Assay for SOAT activity in microsomes from SOAT1- and SOAT2-CHO cells

SOAT1 and SOAT2 activities were determined using microsomes prepared from SOAT1- and SOAT2-CHO cells as the enzyme source.12 Briefly, an assay mixture containing 2.5 mg ml−1 bovine serum albumin in buffer A and [1-14C]oleoyl-CoA (20 μM, 3.7 kBq) together with a test sample (added as a 10 μl methanol solution), and the SOAT1 or SOAT2 microsomal fraction (150 or 10 μg of protein, respectively) in a total volume of 200 μl were incubated at 37 °C for 5 min. The reaction was started by adding [1-14C]oleoyl-CoA and stopped by adding 1.2 ml of CHCl3/MeOH (2:1). The product [14C]CE was extracted by the method of Bligh and Dyer.22 After the organic solvent was removed by evaporation, lipids were separated on a TLC plate and the radioactivity of [14C]CE was measured as described above.

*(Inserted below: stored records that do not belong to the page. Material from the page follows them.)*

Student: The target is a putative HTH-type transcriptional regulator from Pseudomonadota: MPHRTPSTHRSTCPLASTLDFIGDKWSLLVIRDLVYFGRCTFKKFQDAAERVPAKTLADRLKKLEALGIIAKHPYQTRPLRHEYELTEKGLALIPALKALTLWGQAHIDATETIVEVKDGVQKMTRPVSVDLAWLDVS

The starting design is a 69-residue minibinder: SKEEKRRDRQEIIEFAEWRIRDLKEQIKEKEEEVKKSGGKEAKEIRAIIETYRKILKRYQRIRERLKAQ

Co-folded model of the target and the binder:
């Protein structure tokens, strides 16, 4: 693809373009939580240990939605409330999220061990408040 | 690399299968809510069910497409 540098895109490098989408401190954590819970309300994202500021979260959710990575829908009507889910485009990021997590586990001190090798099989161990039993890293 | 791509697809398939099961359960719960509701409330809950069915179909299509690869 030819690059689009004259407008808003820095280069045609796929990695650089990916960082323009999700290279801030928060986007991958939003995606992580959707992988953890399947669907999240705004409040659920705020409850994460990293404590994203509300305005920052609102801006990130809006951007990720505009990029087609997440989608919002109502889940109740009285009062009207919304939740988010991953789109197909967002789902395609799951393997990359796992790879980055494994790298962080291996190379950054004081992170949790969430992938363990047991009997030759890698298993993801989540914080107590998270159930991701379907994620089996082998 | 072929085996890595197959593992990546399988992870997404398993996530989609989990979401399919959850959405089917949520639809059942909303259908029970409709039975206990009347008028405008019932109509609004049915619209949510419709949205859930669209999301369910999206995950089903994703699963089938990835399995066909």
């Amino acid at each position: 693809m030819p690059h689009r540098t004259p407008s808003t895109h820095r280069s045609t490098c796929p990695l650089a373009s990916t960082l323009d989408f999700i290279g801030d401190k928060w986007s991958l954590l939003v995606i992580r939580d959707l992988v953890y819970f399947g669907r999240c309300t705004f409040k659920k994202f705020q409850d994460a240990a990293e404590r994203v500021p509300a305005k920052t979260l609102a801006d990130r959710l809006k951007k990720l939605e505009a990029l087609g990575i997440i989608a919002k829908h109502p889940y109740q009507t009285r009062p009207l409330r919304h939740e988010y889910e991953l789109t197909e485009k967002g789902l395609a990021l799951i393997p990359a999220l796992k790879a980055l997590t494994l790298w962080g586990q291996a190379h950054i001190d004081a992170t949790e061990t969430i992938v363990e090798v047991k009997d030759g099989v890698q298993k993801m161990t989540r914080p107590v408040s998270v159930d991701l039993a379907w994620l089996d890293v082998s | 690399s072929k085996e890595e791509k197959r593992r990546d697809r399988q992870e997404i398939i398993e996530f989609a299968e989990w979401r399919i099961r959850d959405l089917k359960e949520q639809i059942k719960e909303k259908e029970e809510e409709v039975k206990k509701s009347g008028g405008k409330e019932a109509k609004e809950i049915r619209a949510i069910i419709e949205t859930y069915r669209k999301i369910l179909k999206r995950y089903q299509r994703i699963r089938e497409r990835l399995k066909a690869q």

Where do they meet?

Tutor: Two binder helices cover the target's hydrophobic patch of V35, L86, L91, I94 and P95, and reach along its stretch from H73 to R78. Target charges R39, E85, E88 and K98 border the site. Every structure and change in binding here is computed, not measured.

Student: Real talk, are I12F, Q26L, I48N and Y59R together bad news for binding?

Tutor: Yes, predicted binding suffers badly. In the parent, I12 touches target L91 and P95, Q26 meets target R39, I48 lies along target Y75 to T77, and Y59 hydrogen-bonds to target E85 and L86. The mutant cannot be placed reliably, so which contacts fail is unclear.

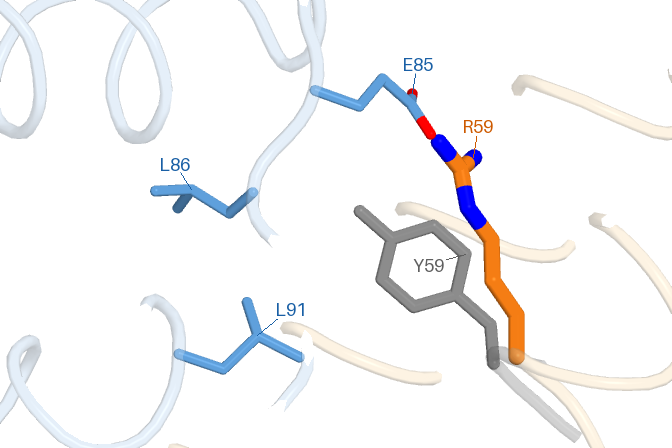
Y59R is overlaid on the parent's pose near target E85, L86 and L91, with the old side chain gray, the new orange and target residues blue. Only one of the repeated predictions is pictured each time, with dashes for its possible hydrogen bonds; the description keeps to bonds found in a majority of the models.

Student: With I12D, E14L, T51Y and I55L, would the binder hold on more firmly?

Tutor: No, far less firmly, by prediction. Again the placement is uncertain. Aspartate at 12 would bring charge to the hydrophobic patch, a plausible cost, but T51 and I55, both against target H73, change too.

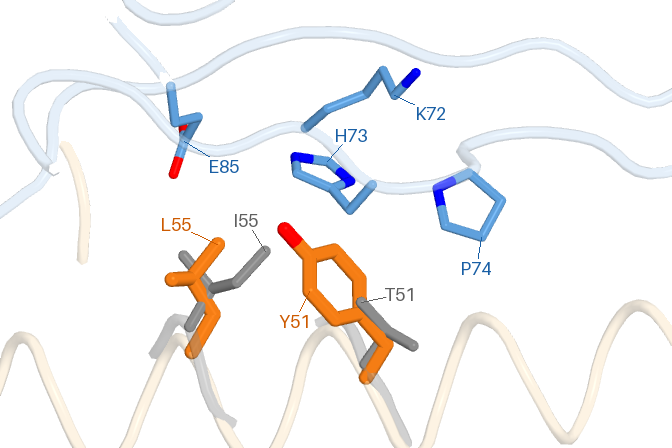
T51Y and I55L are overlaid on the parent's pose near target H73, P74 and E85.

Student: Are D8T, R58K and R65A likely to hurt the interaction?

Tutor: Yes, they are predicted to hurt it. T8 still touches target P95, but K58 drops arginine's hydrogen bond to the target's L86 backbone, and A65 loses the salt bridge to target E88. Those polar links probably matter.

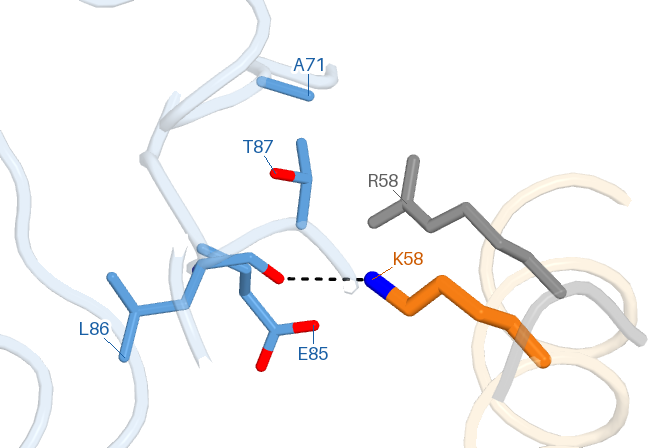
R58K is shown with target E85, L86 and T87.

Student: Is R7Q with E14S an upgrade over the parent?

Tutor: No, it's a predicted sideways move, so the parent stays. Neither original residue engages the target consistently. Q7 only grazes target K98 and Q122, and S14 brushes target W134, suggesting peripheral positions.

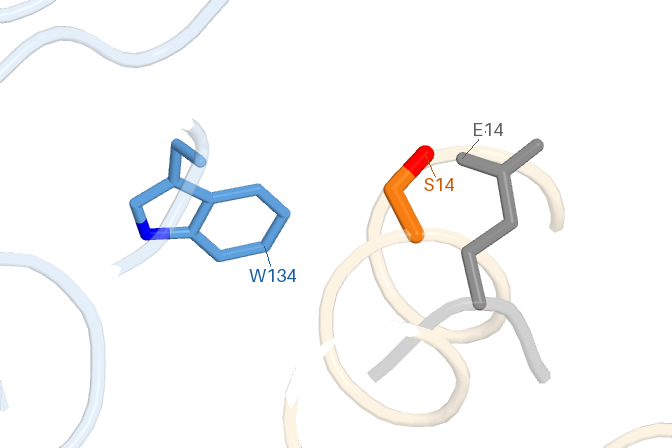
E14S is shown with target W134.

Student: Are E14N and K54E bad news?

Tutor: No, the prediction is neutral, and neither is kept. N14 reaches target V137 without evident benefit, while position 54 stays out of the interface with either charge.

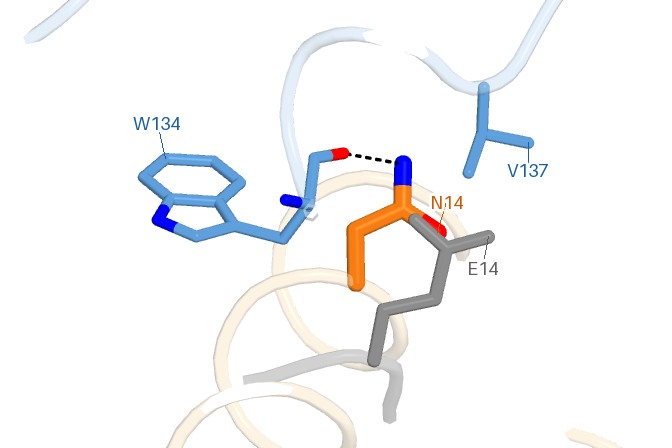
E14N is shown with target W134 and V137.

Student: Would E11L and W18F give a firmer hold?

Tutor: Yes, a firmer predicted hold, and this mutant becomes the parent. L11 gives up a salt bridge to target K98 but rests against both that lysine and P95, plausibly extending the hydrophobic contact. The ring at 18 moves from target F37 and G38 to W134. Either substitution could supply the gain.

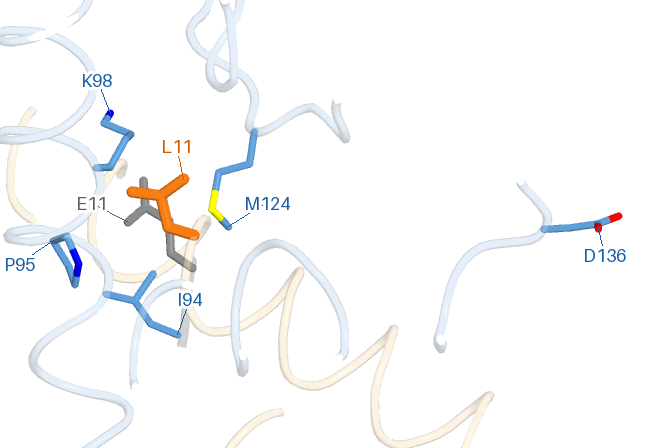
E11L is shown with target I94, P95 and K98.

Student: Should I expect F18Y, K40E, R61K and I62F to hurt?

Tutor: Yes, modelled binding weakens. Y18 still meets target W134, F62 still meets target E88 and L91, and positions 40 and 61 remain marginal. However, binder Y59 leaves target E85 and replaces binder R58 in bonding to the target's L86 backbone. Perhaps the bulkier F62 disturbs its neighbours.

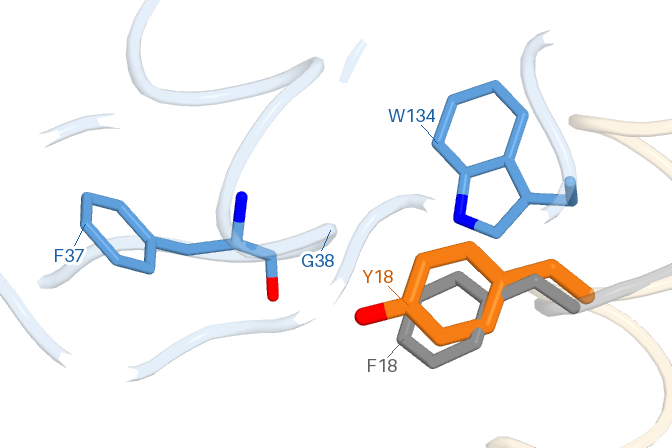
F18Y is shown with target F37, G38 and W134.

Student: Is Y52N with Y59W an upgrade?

Assay for CE synthesis in mouse peritoneal macrophages

The assay for CE synthesis from [14C]oleic acid was carried out according to a previously described method.19 Briefly, mouse peritoneal macrophages (5.0 × 105 cells per 0.25 ml of medium B (containing Dulbecco’s modified Eagle’s medium supplemented with 8.0% (v/v) lipoprotein-deficient serum, penicillin (100 units ml−1) and streptomycin (100 mg ml−1)) were cultured in each well of a 48-well plastic microplate with a test compound (in 2.5 μl of CH3CN) and liposomes (10.0 μl, 1.0 μmol phosphatidylcholine, 1.0 μmol phosphatidylserine, 0.20 μmol dicetylphosphate and 1.5 μmol cholesterol, suspended in 1.0 ml of 0.30 M glucose) together with [14C]oleic acid (5.0 μl (1.85 kBq) in 10% ethanol/phosphate-buffered saline solution). Following a 14-h incubation, cellular lipids were extracted to measure the radioactivity of [14C]CE according to the same method as described above.

Antimicrobial activity

The antimicrobial activity of a sample against six species of microorganism was measured by the agar diffusion method using paper disks. Media for microorganisms were as follows: nutrient agar (Sanko Junyaku, Tokyo, Japan) for B. subtilis PCI219, S. aureus FDA209P, M. luteus KB212, E. coli JM109 and P. aeruginosa IFO12689, and medium composed of 1.0% glucose, 0.50% yeast extract and 0.80% agar for C. albicans ATCC90029. A paper disk (i.d. 6 mm; Toyo Roshi Kaisha, Tokyo, Japan) containing a sample (10 μg) was placed on the agar plate. Bacteria were incubated at 37 °C for 24 h. C. albicans was incubated at 27 °C for 48 h. Antimicrobial activity was expressed as the diameter (mm) of the inhibitory zone.